Romania’s Farmec Cluj to expand cosmetics output

17-Sep-2014

Romania’s cosmetics producer Farmec Cluj plans to invest 10.7m lei or US$3.2m in new technological lines

Romania’s cosmetics producer Farmec Cluj plans to invest 10.7m lei or US$3.2m in new technological lines at its production facility in Cluj-Napoca, reports Jaroslaw Adamowski. From January to June 2014, Farmec Cluj posted 75.2m lei or $22.6m in sales, which represented an increase of 6.1% compared with 70.8m lei ($21.3m) last year.

The cosmetics producer exports to more than 30 foreign markets in Europe, the Middle East and Asia. Some of its largest export markets include Japan, Hungary, Poland, Moldova, Greece, Iraq, Kuwait and Canada.
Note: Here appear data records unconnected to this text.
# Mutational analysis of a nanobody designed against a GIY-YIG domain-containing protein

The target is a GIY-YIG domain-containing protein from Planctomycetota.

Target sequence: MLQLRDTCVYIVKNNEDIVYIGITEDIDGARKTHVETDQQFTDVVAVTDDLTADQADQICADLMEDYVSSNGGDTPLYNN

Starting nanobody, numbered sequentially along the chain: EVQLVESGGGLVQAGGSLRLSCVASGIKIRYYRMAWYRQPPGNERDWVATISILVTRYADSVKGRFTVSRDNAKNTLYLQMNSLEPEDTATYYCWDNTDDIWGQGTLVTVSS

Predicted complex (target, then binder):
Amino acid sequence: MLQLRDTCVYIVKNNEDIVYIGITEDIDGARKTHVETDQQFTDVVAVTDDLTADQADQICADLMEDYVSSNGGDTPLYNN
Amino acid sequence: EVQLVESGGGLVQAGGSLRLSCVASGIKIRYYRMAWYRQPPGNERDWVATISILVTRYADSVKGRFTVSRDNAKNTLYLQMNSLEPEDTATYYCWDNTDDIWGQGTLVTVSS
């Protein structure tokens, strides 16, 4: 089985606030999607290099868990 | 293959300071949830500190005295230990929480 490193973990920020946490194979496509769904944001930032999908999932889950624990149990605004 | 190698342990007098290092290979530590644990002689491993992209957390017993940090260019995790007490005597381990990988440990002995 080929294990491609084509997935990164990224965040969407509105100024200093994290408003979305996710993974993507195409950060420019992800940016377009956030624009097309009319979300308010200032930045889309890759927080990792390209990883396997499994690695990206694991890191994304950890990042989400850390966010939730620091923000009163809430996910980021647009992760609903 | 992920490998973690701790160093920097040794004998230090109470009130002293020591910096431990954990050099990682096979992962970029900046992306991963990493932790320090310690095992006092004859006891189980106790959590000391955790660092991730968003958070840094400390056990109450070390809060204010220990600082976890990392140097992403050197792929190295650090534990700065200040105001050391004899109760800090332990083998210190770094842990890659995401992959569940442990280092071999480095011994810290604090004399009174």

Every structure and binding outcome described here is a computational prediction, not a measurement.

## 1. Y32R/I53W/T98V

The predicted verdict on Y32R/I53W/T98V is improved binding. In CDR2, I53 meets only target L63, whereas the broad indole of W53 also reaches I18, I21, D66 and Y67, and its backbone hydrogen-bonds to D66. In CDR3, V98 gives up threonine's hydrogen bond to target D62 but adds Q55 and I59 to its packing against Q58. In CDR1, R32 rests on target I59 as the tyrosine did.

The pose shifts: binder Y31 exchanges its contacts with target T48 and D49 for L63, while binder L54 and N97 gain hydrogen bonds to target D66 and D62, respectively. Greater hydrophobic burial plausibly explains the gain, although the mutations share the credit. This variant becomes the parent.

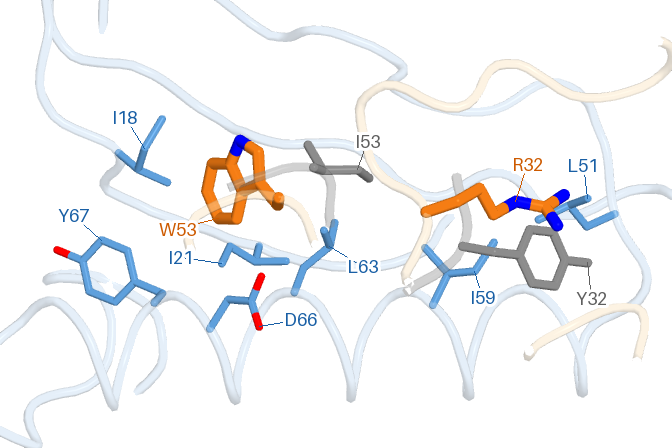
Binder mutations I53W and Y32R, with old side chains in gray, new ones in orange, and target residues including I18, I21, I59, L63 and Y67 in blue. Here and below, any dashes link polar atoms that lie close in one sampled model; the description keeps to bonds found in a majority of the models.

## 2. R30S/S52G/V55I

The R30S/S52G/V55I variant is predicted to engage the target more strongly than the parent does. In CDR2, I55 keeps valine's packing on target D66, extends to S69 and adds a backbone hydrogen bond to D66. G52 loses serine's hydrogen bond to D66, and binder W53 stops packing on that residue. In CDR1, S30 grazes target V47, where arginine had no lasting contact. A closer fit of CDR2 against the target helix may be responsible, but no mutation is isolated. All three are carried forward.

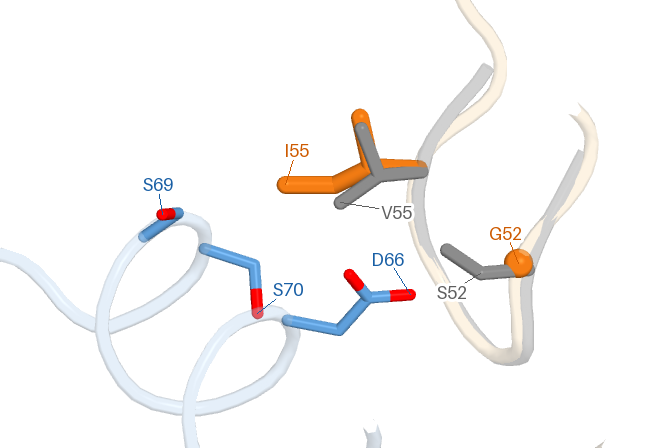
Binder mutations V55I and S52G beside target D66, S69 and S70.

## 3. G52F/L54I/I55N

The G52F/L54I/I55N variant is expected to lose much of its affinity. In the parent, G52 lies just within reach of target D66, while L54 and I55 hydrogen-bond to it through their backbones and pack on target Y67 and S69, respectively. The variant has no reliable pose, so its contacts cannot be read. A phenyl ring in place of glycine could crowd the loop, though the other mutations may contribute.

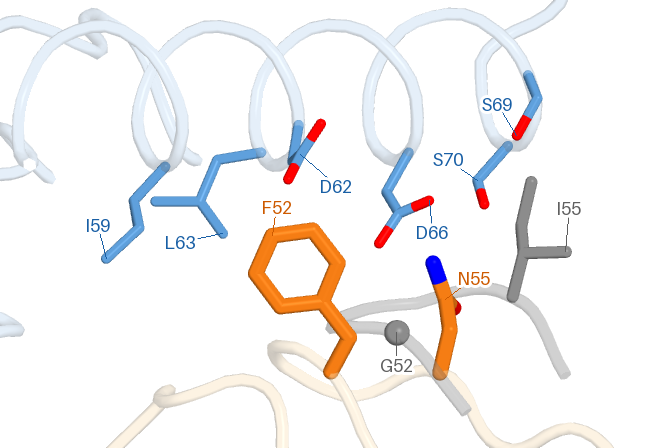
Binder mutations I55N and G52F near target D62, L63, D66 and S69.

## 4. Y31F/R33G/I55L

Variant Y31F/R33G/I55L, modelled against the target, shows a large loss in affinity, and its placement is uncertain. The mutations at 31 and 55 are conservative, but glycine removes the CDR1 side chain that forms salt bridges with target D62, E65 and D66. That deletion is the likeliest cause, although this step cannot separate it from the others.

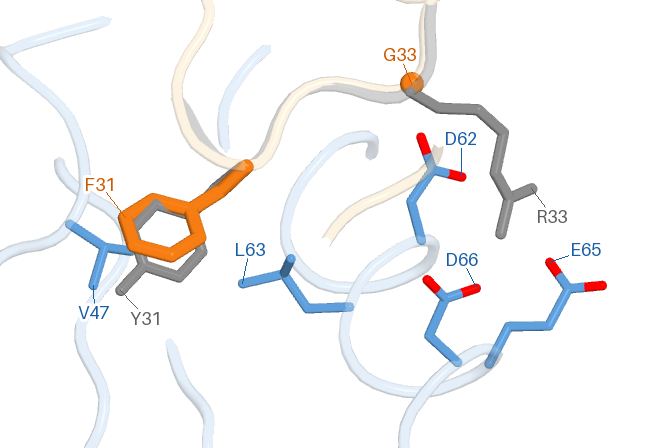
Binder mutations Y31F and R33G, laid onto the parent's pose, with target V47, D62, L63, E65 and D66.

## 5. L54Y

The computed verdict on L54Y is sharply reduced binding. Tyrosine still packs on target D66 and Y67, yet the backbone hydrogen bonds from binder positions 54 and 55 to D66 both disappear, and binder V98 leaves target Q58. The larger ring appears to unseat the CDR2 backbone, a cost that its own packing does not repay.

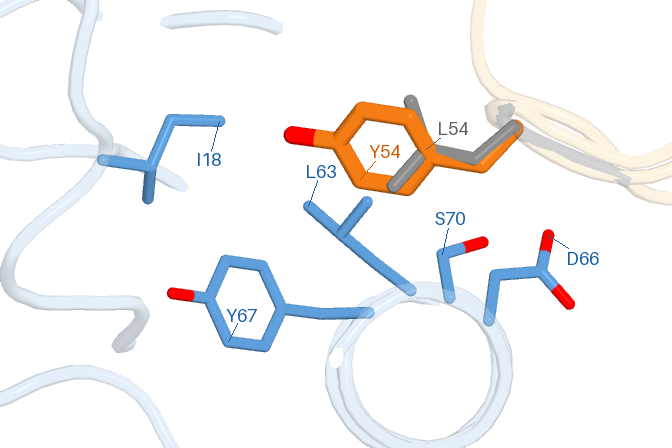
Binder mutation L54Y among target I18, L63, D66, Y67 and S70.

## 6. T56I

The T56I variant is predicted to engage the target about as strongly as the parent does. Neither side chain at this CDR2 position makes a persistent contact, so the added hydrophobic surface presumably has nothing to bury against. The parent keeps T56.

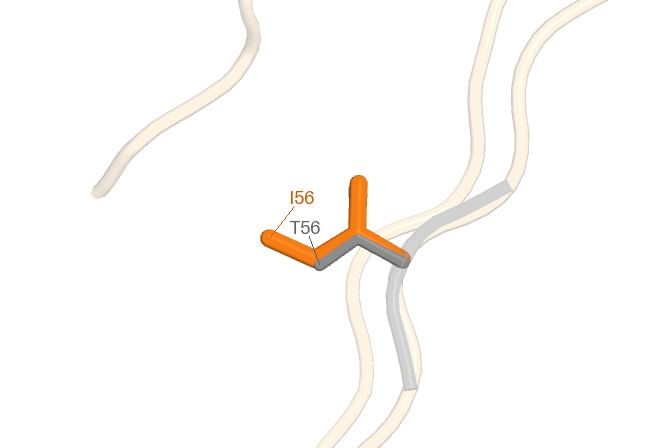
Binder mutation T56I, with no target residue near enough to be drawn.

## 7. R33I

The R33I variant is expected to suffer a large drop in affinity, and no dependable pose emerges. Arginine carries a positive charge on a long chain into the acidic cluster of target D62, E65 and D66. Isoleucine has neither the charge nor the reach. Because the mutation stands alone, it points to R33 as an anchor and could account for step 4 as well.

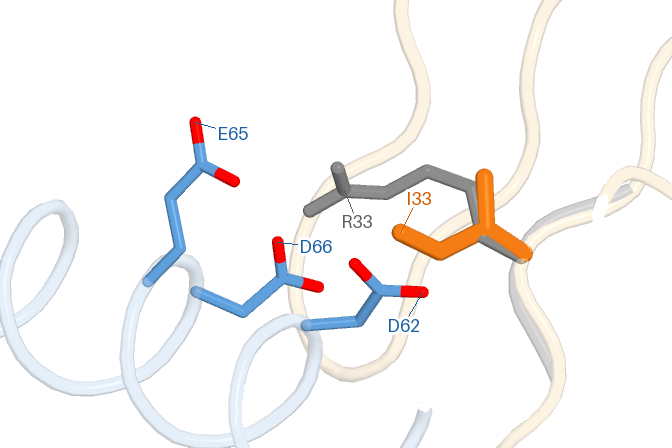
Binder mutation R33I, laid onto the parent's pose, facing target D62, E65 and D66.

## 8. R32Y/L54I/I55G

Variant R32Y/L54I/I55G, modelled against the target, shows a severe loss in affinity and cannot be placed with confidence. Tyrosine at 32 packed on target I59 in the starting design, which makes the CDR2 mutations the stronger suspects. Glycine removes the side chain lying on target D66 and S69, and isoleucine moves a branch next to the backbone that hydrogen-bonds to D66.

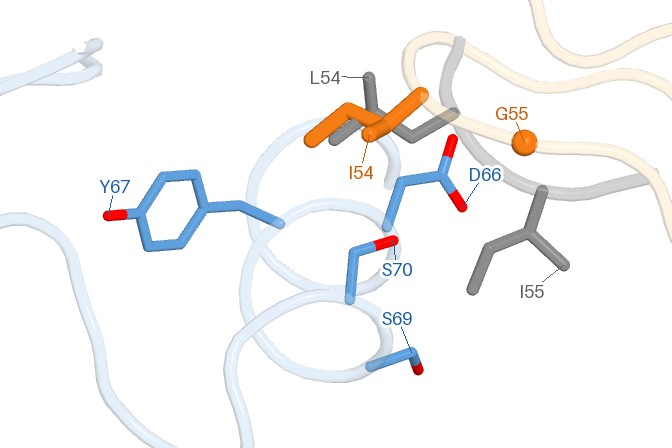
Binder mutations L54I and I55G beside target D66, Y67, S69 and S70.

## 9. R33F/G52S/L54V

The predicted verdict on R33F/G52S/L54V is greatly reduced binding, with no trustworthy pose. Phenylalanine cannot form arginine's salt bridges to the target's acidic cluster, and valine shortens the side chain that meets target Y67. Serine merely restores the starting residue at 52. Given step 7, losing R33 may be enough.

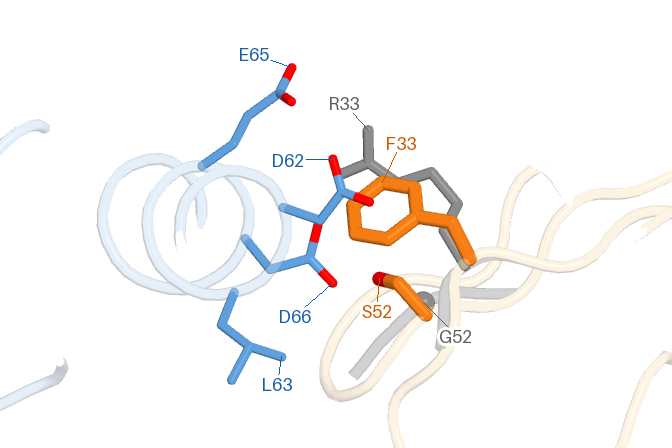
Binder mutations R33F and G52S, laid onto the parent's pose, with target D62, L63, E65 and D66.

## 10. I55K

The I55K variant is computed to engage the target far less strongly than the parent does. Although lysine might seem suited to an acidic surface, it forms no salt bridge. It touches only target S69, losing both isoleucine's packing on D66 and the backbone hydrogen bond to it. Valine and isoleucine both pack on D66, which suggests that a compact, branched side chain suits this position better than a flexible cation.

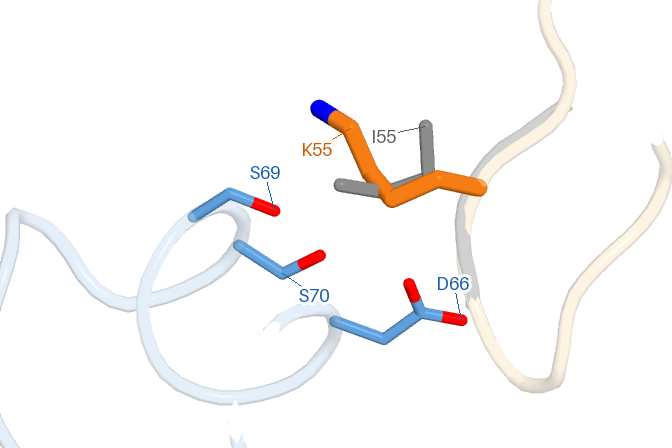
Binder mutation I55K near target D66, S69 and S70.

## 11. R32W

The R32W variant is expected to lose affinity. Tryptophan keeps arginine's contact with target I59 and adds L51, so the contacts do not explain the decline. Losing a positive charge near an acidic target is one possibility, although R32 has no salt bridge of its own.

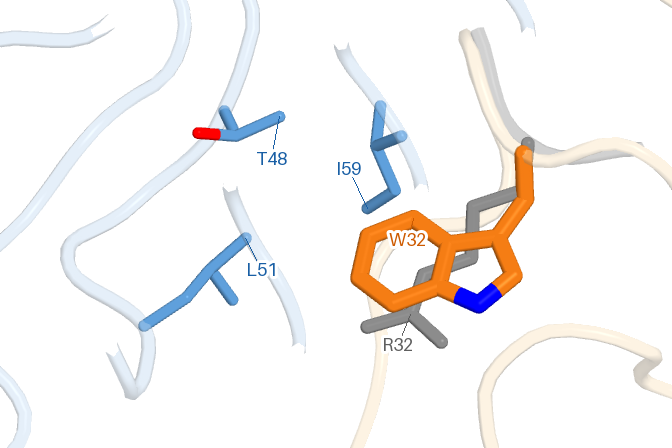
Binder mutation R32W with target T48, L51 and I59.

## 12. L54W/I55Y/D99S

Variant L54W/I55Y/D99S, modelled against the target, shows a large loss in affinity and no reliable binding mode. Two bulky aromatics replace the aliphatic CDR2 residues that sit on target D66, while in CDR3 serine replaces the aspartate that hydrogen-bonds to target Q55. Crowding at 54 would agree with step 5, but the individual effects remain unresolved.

The company aims to modernise and expand its production facility by adding new filling lines for the production of cosmetics, a plastic packaging line, and upgrading its quality control laboratories, according to company representatives.
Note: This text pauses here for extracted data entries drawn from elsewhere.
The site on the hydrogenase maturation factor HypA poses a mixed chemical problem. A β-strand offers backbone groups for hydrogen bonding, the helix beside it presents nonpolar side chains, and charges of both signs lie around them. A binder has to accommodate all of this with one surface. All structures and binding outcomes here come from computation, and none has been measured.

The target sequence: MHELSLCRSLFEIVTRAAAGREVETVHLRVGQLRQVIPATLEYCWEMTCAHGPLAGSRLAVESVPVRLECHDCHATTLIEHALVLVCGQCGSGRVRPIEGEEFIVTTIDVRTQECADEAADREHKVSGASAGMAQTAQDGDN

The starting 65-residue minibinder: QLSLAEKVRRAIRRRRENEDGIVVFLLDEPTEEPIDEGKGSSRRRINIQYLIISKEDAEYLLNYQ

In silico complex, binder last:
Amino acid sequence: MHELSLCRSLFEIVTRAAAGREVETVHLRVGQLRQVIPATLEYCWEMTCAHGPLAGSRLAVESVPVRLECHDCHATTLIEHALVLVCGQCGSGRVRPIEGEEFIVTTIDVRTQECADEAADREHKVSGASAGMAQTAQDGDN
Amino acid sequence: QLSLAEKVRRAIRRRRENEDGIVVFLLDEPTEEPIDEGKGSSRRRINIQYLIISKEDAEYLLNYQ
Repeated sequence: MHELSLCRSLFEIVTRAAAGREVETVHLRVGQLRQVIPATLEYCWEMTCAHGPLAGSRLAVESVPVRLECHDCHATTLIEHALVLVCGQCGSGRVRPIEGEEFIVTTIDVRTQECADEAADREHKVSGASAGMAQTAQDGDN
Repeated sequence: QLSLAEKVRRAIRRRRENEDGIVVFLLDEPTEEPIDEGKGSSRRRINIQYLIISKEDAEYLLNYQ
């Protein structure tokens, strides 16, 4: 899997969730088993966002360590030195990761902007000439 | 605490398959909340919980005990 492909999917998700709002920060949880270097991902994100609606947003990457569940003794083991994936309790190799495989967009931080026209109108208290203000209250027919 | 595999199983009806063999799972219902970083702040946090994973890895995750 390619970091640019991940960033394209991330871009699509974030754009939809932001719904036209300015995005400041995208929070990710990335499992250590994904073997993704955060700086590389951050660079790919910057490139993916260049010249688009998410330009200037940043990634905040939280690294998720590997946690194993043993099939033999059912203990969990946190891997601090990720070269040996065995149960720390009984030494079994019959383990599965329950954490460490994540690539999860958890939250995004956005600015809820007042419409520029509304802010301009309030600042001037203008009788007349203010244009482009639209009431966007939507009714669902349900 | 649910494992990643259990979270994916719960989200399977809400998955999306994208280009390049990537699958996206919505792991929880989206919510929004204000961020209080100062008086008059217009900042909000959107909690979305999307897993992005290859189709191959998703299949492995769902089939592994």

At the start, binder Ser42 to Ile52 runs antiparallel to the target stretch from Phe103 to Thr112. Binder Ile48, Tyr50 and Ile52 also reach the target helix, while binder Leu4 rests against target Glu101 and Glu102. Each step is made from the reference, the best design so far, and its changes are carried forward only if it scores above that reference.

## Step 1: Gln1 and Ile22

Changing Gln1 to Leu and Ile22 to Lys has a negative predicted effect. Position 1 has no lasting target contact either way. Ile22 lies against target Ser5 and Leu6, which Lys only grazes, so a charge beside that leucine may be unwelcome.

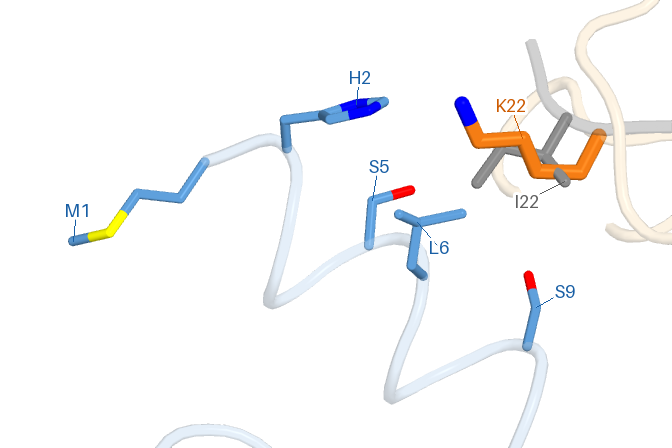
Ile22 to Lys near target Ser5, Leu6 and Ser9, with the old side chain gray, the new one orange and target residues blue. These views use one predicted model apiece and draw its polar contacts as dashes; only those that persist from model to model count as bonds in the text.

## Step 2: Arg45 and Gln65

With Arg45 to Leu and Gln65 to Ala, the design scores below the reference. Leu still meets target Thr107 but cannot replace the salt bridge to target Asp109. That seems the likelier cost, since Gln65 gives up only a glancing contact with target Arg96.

“Our results continue to be positive due to our strong interest in providing new products to clients,” said Mircea Tudean, the company’s Director General. “We are constantly investing in acquiring new technologies.” Sales in the first half of 2014 were largely driven by the launch of new products, including a range of personal care products for men. Since 2012, Farmec Cluj’s export strategy has focused on expanding its distribution network in neighbouring countries.